Work item: Below are some records: retype them all exactly, but not the pictures.

[Saved entries]
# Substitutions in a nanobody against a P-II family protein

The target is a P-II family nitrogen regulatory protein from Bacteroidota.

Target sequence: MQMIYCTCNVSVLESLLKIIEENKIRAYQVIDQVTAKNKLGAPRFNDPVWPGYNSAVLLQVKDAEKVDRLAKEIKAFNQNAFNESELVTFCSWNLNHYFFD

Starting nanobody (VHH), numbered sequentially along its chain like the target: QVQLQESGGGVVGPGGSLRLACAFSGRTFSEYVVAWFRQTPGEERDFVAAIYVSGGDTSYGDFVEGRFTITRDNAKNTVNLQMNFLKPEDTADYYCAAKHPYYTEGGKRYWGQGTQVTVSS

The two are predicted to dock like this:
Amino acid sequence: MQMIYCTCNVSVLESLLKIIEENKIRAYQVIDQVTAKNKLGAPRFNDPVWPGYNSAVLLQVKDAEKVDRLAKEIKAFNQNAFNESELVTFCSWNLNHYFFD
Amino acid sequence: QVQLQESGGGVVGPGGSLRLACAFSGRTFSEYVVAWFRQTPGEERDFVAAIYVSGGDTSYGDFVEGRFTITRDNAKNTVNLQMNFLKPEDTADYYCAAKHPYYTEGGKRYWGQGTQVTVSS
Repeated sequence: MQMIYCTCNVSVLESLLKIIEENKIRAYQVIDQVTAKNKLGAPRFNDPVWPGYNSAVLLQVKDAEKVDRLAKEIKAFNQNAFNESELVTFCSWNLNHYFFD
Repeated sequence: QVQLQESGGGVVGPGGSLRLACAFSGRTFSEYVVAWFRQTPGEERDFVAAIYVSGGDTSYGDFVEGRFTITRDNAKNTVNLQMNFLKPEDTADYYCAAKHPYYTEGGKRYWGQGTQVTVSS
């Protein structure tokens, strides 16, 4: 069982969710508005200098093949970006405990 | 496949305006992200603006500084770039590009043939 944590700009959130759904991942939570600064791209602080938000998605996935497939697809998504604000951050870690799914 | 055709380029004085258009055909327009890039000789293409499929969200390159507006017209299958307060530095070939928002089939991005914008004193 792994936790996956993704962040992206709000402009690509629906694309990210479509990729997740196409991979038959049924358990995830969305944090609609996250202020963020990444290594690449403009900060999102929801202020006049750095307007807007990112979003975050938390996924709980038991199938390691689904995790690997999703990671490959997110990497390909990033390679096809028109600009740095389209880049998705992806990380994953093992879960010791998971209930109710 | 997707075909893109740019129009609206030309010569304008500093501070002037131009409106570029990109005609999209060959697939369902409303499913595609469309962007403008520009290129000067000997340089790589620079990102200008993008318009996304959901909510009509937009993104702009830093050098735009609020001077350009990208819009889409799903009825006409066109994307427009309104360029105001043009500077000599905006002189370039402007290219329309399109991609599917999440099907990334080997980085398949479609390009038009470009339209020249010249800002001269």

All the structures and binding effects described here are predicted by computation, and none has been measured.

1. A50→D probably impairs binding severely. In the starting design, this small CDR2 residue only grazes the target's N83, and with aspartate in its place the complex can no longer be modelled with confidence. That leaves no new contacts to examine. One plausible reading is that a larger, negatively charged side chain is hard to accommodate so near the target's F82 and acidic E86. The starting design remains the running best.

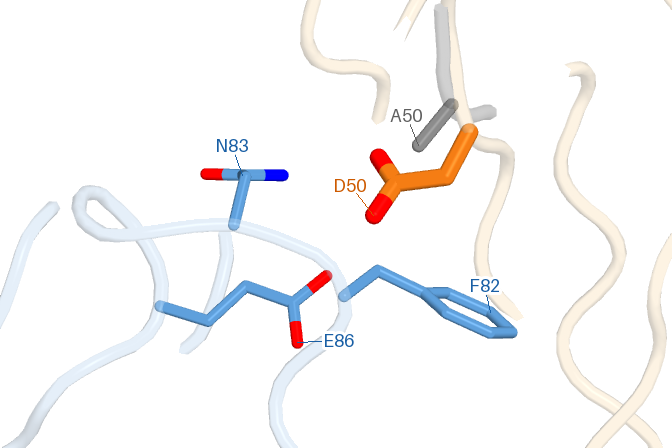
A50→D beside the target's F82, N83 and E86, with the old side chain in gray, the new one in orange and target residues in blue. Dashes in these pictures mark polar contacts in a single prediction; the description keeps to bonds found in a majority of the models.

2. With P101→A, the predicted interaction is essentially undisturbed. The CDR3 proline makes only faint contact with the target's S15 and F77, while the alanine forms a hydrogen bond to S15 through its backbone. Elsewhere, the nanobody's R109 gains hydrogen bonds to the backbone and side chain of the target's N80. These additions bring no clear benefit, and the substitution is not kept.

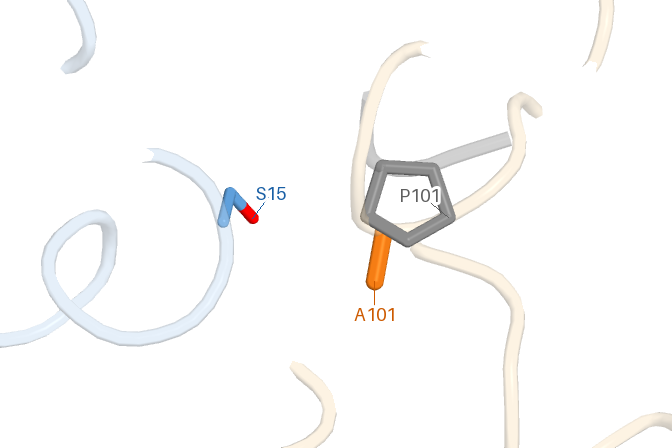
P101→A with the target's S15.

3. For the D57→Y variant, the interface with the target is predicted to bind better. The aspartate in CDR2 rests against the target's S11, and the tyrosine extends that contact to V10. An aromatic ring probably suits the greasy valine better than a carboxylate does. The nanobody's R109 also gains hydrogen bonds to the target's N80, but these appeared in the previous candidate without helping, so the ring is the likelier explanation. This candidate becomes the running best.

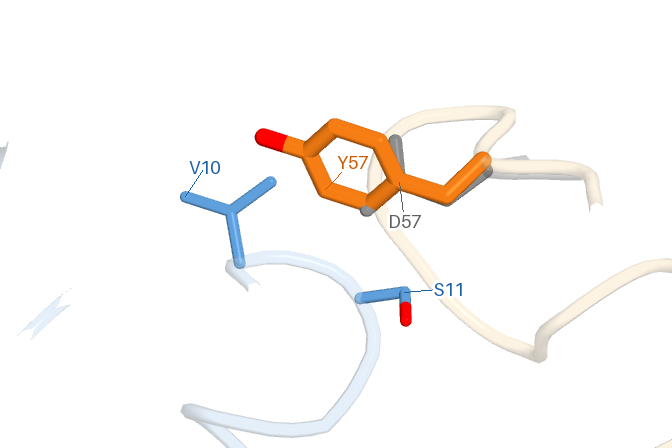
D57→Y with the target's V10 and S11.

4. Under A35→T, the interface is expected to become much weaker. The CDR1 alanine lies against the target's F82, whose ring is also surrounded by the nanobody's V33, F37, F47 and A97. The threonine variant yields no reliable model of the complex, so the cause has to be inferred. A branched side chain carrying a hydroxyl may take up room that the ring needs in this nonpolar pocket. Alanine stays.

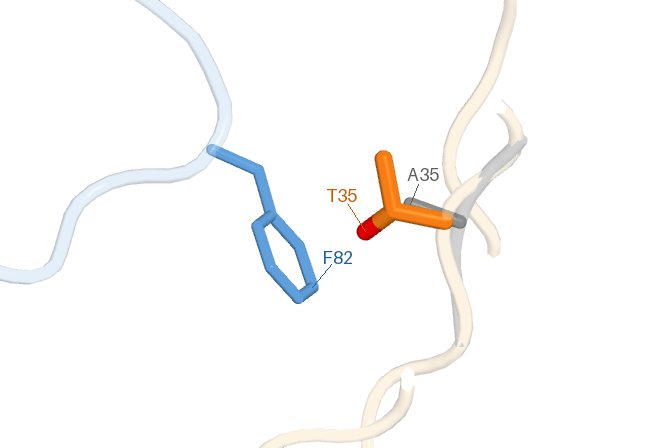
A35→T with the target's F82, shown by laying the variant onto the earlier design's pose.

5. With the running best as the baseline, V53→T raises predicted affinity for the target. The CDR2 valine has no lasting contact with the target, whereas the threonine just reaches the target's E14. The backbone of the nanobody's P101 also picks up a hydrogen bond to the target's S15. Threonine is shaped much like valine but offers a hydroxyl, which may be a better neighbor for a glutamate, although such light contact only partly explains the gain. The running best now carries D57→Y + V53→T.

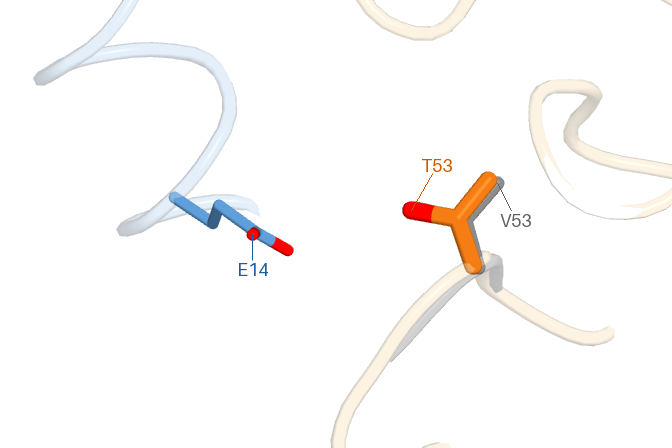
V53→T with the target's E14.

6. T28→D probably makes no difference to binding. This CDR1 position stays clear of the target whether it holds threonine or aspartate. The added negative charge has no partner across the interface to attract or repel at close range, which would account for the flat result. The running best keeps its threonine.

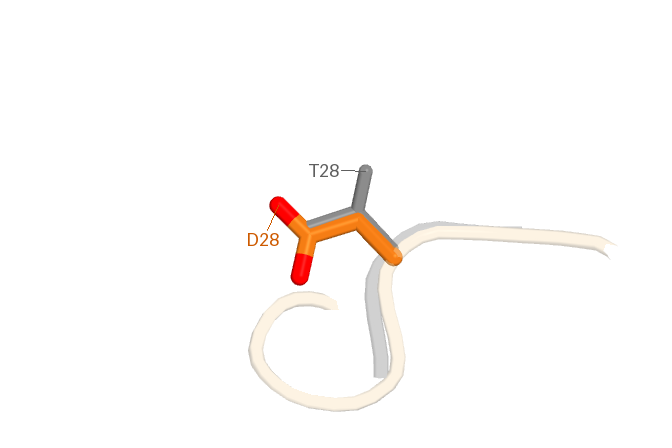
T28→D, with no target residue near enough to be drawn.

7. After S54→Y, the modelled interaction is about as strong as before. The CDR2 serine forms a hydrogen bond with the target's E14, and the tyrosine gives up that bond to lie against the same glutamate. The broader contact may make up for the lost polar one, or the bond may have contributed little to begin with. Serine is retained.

Your solution:
# Substitutions in a nanobody against a P-II family protein

The target is a P-II family nitrogen regulatory protein from Bacteroidota.

Target sequence: MQMIYCTCNVSVLESLLKIIEENKIRAYQVIDQVTAKNKLGAPRFNDPVWPGYNSAVLLQVKDAEKVDRLAKEIKAFNQNAFNESELVTFCSWNLNHYFFD

Starting nanobody (VHH), numbered sequentially along its chain like the target: QVQLQESGGGVVGPGGSLRLACAFSGRTFSEYVVAWFRQTPGEERDFVAAIYVSGGDTSYGDFVEGRFTITRDNAKNTVNLQMNFLKPEDTADYYCAAKHPYYTEGGKRYWGQGTQVTVSS

The two are predicted to dock like this:
Amino acid sequence: MQMIYCTCNVSVLESLLKIIEENKIRAYQVIDQVTAKNKLGAPRFNDPVWPGYNSAVLLQVKDAEKVDRLAKEIKAFNQNAFNESELVTFCSWNLNHYFFD
Amino acid sequence: QVQLQESGGGVVGPGGSLRLACAFSGRTFSEYVVAWFRQTPGEERDFVAAIYVSGGDTSYGDFVEGRFTITRDNAKNTVNLQMNFLKPEDTADYYCAAKHPYYTEGGKRYWGQGTQVTVSS
Repeated sequence: MQMIYCTCNVSVLESLLKIIEENKIRAYQVIDQVTAKNKLGAPRFNDPVWPGYNSAVLLQVKDAEKVDRLAKEIKAFNQNAFNESELVTFCSWNLNHYFFD
Repeated sequence: QVQLQESGGGVVGPGGSLRLACAFSGRTFSEYVVAWFRQTPGEERDFVAAIYVSGGDTSYGDFVEGRFTITRDNAKNTVNLQMNFLKPEDTADYYCAAKHPYYTEGGKRYWGQGTQVTVSS
């Protein structure tokens, strides 16, 4: 069982969710508005200098093949970006405990 | 496949305006992200603006500084770039590009043939 944590700009959130759904991942939570600064791209602080938000998605996935497939697809998504604000951050870690799914 | 055709380029004085258009055909327009890039000789293409499929969200390159507006017209299958307060530095070939928002089939991005914008004193 792994936790996956993704962040992206709000402009690509629906694309990210479509990729997740196409991979038959049924358990995830969305944090609609996250202020963020990444290594690449403009900060999102929801202020006049750095307007807007990112979003975050938390996924709980038991199938390691689904995790690997999703990671490959997110990497390909990033390679096809028109600009740095389209880049998705992806990380994953093992879960010791998971209930109710 | 997707075909893109740019129009609206030309010569304008500093501070002037131009409106570029990109005609999209060959697939369902409303499913595609469309962007403008520009290129000067000997340089790589620079990102200008993008318009996304959901909510009509937009993104702009830093050098735009609020001077350009990208819009889409799903009825006409066109994307427009309104360029105001043009500077000599905006002189370039402007290219329309399109991609599917999440099907990334080997980085398949479609390009038009470009339209020249010249800002001269």

All the structures and binding effects described here are predicted by computation, and none has been measured.

1. A50→D probably impairs binding severely. In the starting design, this small CDR2 residue only grazes the target's N83, and with aspartate in its place the complex can no longer be modelled with confidence. That leaves no new contacts to examine. One plausible reading is that a larger, negatively charged side chain is hard to accommodate so near the target's F82 and acidic E86. The starting design remains the running best.

A50→D beside the target's F82, N83 and E86, with the old side chain in gray, the new one in orange and target residues in blue. Dashes in these pictures mark polar contacts in a single prediction; the description keeps to bonds found in a majority of the models.

2. With P101→A, the predicted interaction is essentially undisturbed. The CDR3 proline makes only faint contact with the target's S15 and F77, while the alanine forms a hydrogen bond to S15 through its backbone. Elsewhere, the nanobody's R109 gains hydrogen bonds to the backbone and side chain of the target's N80. These additions bring no clear benefit, and the substitution is not kept.

P101→A with the target's S15.

3. For the D57→Y variant, the interface with the target is predicted to bind better. The aspartate in CDR2 rests against the target's S11, and the tyrosine extends that contact to V10. An aromatic ring probably suits the greasy valine better than a carboxylate does. The nanobody's R109 also gains hydrogen bonds to the target's N80, but these appeared in the previous candidate without helping, so the ring is the likelier explanation. This candidate becomes the running best.

D57→Y with the target's V10 and S11.

4. Under A35→T, the interface is expected to become much weaker. The CDR1 alanine lies against the target's F82, whose ring is also surrounded by the nanobody's V33, F37, F47 and A97. The threonine variant yields no reliable model of the complex, so the cause has to be inferred. A branched side chain carrying a hydroxyl may take up room that the ring needs in this nonpolar pocket. Alanine stays.

A35→T with the target's F82, shown by laying the variant onto the earlier design's pose.

5. With the running best as the baseline, V53→T raises predicted affinity for the target. The CDR2 valine has no lasting contact with the target, whereas the threonine just reaches the target's E14. The backbone of the nanobody's P101 also picks up a hydrogen bond to the target's S15. Threonine is shaped much like valine but offers a hydroxyl, which may be a better neighbor for a glutamate, although such light contact only partly explains the gain. The running best now carries D57→Y + V53→T.

V53→T with the target's E14.

6. T28→D probably makes no difference to binding. This CDR1 position stays clear of the target whether it holds threonine or aspartate. The added negative charge has no partner across the interface to attract or repel at close range, which would account for the flat result. The running best keeps its threonine.

T28→D, with no target residue near enough to be drawn.

7. After S54→Y, the modelled interaction is about as strong as before. The CDR2 serine forms a hydrogen bond with the target's E14, and the tyrosine gives up that bond to lie against the same glutamate. The broader contact may make up for the lost polar one, or the bond may have contributed little to begin with. Serine is retained.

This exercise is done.